▶

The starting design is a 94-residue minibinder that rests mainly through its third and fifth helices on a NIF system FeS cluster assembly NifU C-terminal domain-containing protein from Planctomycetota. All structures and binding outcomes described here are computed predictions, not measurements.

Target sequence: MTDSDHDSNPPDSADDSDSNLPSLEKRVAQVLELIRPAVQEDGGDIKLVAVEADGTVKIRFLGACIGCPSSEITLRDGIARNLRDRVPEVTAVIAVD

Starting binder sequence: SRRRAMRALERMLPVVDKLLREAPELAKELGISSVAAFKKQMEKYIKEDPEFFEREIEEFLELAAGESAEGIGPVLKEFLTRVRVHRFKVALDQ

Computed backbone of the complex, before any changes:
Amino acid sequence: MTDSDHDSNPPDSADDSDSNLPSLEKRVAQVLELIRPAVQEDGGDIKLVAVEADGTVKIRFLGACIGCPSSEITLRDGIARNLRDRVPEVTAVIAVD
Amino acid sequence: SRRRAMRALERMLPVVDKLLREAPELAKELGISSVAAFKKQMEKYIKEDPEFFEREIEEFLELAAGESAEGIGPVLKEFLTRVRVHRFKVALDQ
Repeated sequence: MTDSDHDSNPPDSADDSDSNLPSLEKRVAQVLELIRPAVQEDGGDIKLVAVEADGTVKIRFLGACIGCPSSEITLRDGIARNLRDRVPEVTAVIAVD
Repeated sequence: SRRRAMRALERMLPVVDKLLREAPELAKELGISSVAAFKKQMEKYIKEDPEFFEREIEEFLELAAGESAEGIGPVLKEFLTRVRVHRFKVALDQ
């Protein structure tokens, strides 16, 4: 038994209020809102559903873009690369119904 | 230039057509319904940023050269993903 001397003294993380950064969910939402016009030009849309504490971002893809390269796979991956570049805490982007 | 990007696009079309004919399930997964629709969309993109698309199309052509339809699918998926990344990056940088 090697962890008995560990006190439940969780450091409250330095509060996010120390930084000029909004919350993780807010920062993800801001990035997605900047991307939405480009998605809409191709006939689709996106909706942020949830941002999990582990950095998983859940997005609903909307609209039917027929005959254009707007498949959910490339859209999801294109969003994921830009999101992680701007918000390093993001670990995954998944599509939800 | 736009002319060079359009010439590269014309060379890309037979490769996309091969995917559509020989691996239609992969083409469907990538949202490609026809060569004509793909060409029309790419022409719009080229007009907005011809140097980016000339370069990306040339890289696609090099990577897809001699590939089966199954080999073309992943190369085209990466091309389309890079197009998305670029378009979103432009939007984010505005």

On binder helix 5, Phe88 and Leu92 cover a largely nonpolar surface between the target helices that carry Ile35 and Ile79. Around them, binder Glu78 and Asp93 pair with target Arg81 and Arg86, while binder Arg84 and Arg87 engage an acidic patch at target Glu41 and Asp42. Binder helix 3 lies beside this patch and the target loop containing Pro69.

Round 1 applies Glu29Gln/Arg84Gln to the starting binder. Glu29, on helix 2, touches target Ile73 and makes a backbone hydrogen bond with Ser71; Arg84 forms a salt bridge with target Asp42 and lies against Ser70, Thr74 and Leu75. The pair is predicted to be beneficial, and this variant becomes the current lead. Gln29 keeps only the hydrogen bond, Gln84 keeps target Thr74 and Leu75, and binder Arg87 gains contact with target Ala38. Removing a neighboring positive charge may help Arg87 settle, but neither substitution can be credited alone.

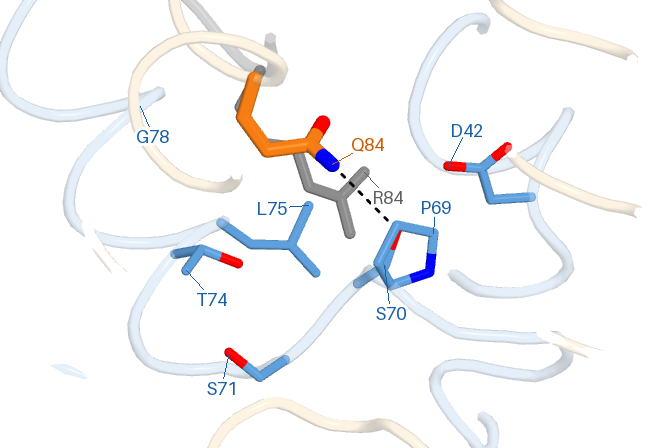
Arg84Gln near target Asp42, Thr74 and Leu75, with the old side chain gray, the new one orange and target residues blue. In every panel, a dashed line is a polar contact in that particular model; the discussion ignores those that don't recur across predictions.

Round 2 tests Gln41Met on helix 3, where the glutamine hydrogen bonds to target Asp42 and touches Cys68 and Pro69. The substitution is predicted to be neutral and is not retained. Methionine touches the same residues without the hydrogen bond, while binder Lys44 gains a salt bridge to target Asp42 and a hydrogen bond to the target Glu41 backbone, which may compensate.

◀

- [Your objective]: Look through the data above for the string "MTDSDHDSNPPDSADDSDSNLPSLEKRVAQVLELIRPAVQEDGGDIKLVAVEADGTVKIRFLGACIGCPSSEITLRDGIARNLRDRVPEVTAVIAVD" and copy every line where it appears.

- [Written answer]:
Target sequence: MTDSDHDSNPPDSADDSDSNLPSLEKRVAQVLELIRPAVQEDGGDIKLVAVEADGTVKIRFLGACIGCPSSEITLRDGIARNLRDRVPEVTAVIAVD
Amino acid sequence: MTDSDHDSNPPDSADDSDSNLPSLEKRVAQVLELIRPAVQEDGGDIKLVAVEADGTVKIRFLGACIGCPSSEITLRDGIARNLRDRVPEVTAVIAVD
Repeated sequence: MTDSDHDSNPPDSADDSDSNLPSLEKRVAQVLELIRPAVQEDGGDIKLVAVEADGTVKIRFLGACIGCPSSEITLRDGIARNLRDRVPEVTAVIAVD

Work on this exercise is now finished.